I also have another problem with the Ab Crunch workout. The thing is, I have a very long neck, and even when doing my best to keep good form, doing a lot of crunches is really taxing on my neck. So I'm gonna go with plank-based workouts for the abs.

While I'm seeing the effects on my body, I feel like my performance when working out is not keeping up with the rhythm at which I improve the difficulty of the workouts. But I also feel guilty when trying to slow things down a bit, I feel like I'm being too easy on myself.

I will definitely try to be more rigorous with what I eat, as I tend to not eat enough calories if I don't pay attention to what I'm eating. Regarding calories, what do you think about the 80/20 rule which says that if you're very diligent about what you eat 80% of the time, you can afford 20% of meh foods?

Thank you for reading me, if you have any advice, or anything to share in general, I'd love to read it.

Have a great day!
 

Ratio Tile

Active member
Jedi from Poland
Posts: 30
You've got a nice algorithm, but don't treat it like a sacred law written in stone. Adjust it to what you're capable of at the moment.

I'd say don't decrease your rest times when advancing to the next level. See how your body reacts. Maybe then you'll be able to do those reps you mentioned. Experiment and see what works for you.

Also, remember that you don't have to run to the top. Take it slow and gradual, because you will probably have to stay on higher difficulties (3 and above) for longer then the amount of weeks you do now.
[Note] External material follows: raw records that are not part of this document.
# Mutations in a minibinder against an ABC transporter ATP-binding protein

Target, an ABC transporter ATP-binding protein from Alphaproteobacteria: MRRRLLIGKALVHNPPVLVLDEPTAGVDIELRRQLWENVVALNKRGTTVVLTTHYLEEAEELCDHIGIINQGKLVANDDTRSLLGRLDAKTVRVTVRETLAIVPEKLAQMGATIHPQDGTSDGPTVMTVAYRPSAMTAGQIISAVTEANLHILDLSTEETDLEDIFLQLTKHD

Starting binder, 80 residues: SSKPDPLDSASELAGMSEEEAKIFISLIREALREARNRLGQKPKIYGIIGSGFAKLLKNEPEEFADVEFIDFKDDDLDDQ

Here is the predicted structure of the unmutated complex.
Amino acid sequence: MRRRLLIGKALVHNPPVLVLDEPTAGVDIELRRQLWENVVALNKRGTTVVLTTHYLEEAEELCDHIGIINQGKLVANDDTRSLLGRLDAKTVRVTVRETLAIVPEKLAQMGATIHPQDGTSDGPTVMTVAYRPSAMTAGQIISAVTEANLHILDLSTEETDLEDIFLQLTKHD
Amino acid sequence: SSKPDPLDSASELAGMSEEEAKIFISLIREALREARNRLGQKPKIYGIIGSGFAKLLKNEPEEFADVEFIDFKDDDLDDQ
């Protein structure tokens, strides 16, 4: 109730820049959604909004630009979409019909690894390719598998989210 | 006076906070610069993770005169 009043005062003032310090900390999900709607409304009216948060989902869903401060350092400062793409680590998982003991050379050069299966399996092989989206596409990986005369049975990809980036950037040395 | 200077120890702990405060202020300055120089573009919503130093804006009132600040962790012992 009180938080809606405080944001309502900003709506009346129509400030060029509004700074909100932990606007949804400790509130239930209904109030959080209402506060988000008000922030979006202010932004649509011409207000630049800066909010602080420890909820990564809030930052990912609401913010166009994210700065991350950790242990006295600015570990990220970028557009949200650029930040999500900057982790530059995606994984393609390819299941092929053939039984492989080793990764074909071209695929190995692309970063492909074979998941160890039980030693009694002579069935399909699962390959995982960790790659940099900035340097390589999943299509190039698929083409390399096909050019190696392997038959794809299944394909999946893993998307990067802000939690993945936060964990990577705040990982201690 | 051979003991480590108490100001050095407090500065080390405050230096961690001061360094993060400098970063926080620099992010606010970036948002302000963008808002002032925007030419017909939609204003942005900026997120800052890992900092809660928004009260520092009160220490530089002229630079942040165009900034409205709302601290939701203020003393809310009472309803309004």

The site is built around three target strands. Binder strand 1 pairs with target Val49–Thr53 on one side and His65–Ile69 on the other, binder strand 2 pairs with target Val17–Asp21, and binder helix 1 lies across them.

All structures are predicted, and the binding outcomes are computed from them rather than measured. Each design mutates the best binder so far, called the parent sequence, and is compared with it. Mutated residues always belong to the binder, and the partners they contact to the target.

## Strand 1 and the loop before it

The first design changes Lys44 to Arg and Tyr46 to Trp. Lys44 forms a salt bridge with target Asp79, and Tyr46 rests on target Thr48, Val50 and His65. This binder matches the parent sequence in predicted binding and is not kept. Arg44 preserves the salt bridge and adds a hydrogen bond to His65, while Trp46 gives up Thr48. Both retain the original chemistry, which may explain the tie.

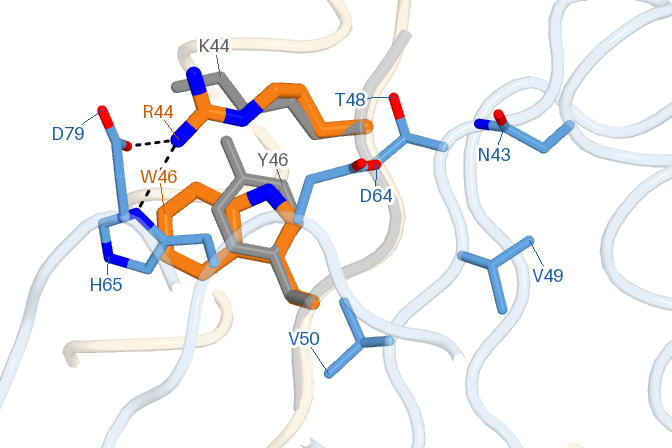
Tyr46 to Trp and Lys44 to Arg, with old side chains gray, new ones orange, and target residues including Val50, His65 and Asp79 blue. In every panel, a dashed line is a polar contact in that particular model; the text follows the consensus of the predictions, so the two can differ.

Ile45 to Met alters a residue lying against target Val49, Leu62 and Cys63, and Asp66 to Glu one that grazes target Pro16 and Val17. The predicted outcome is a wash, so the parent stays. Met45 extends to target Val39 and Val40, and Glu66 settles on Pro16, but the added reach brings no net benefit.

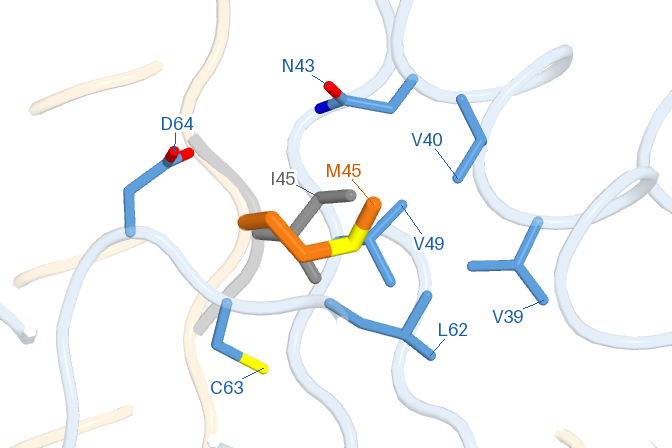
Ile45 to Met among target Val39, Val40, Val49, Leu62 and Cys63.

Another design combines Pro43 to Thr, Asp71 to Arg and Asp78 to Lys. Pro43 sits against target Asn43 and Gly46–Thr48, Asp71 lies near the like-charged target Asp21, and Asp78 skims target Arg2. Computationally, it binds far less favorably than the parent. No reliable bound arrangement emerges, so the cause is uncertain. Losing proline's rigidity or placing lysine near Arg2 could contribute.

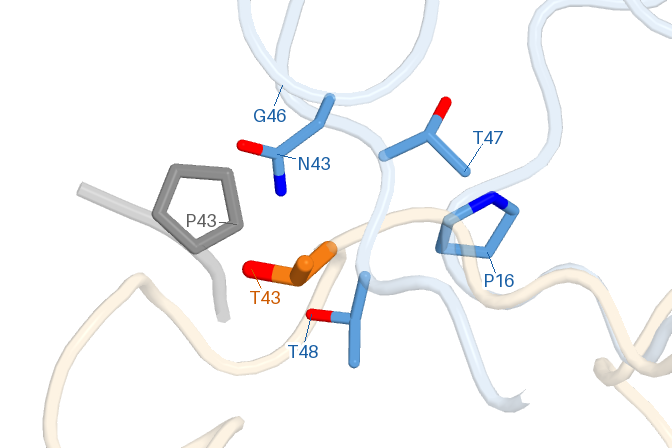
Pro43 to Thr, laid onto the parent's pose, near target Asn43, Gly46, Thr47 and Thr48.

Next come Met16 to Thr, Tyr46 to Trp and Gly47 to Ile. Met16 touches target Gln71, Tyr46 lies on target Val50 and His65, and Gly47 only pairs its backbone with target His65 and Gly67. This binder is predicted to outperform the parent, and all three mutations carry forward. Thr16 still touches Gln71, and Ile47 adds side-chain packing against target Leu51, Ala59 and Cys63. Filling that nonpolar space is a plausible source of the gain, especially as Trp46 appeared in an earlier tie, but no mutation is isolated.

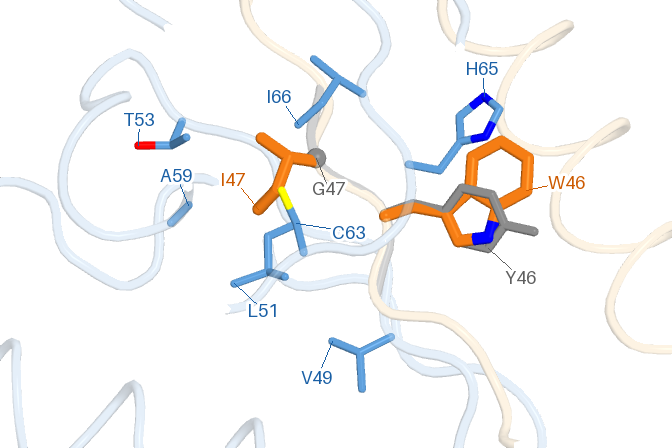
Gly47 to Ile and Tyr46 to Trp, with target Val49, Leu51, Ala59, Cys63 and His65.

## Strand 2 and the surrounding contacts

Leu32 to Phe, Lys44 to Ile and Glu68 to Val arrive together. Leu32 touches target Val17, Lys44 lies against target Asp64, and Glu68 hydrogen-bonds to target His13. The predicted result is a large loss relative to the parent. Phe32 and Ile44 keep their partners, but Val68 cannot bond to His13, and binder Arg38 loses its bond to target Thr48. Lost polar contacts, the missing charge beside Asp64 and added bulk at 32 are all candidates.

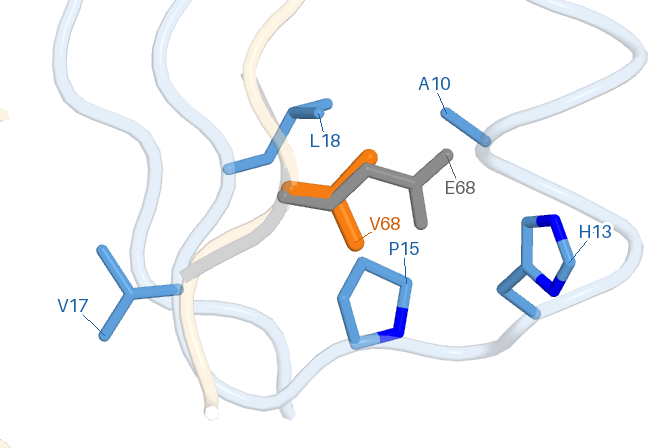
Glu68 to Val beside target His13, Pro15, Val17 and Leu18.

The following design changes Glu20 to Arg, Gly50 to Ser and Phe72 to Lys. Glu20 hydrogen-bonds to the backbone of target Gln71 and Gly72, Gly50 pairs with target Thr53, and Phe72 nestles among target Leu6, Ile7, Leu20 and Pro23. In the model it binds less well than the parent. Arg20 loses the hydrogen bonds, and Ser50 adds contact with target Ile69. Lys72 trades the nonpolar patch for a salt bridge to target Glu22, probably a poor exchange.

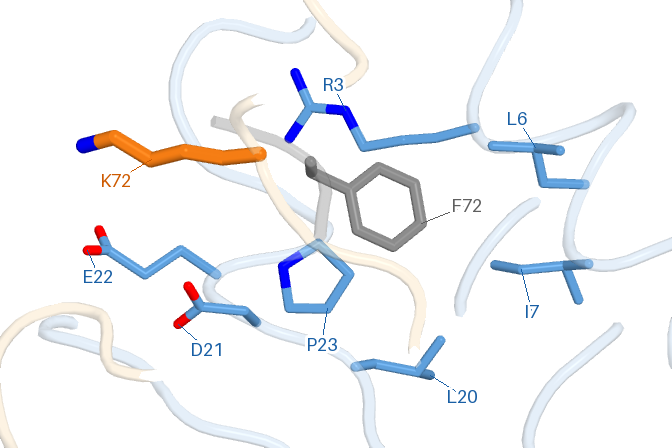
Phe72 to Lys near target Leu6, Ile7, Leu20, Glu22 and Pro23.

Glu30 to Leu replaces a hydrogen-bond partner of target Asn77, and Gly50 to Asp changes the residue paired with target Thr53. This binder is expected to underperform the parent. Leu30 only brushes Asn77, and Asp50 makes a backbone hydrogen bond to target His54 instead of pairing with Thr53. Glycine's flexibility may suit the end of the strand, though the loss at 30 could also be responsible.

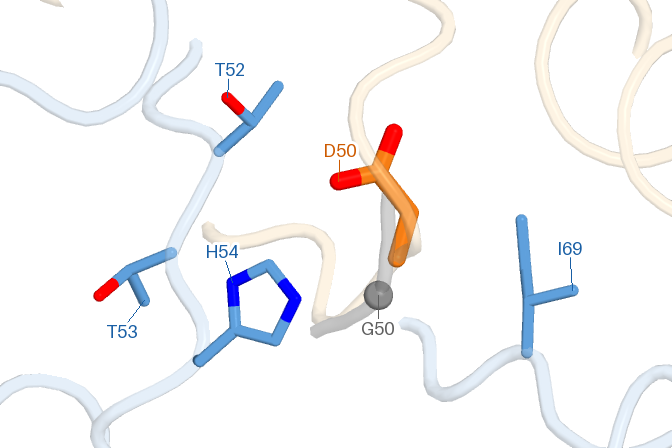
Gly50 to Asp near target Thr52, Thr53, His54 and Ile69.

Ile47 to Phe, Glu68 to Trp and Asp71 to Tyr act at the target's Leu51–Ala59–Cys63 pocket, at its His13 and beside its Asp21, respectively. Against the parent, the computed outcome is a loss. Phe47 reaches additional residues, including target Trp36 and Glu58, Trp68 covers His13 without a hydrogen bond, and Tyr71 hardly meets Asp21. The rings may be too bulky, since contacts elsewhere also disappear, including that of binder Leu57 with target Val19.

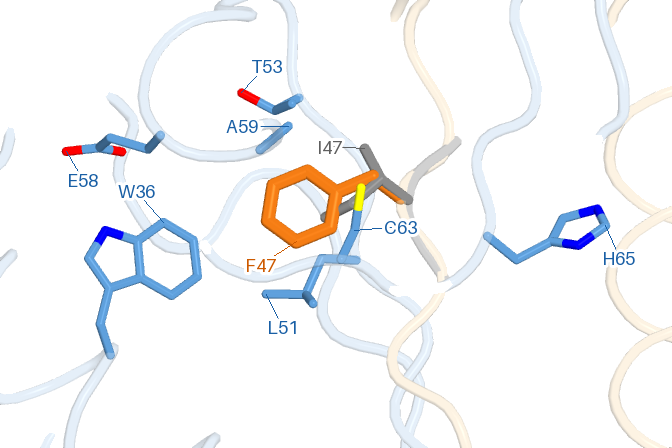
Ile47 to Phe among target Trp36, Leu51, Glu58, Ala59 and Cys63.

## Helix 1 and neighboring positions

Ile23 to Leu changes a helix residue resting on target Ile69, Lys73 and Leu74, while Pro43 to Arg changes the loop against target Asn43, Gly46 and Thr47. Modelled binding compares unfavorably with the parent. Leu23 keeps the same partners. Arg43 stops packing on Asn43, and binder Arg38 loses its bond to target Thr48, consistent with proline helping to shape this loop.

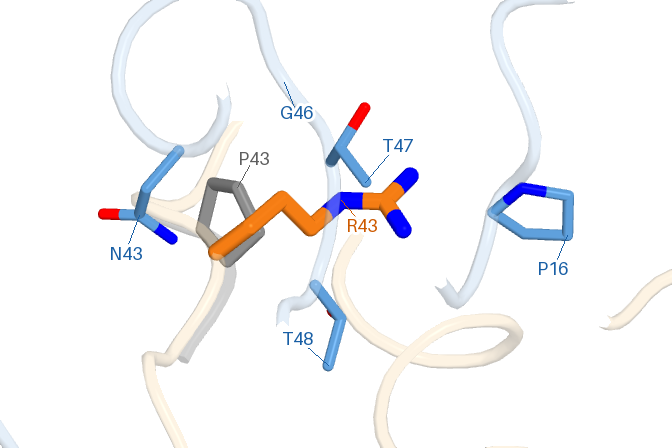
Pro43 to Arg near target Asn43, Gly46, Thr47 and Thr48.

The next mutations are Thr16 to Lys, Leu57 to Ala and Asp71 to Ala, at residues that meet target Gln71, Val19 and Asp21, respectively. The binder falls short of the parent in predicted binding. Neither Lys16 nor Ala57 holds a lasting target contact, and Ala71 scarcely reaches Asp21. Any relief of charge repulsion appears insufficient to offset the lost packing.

E.g. mastering difficulty 4 might be a year-long challange.

I can't really tell you much about eating tho. I'm still putting convenience over substance :vsad:
 

Nevetharine

Well-known member
Viking from The Depths
Pronouns: She/her
Posts: 879
Well, I'm not sure if this will be helpful but my rest times/sets vary during the workout depending on how difficult it feels to me.

I like training my body to failure...in the sense that either I get a spleen ache from cardio (or my leg muscles give up before my lungs do),

or with strength training, until I can't do another rep with proper form. Because what's the point then? It's better to strengthen than to strain.

At the level I'm currently at, which I suppose is somewhere between level II and level III, I kind of see how I feel after a couple of sets, and then go from there. If it's not hard enough, I'll either lower the resting time, or add more sets, or both.

I guess I'm trying to say that, I don't judge a workout by it's level. It has to provide me with a certain amount of fatigue. So I adjust it as I go along and get a feel for it.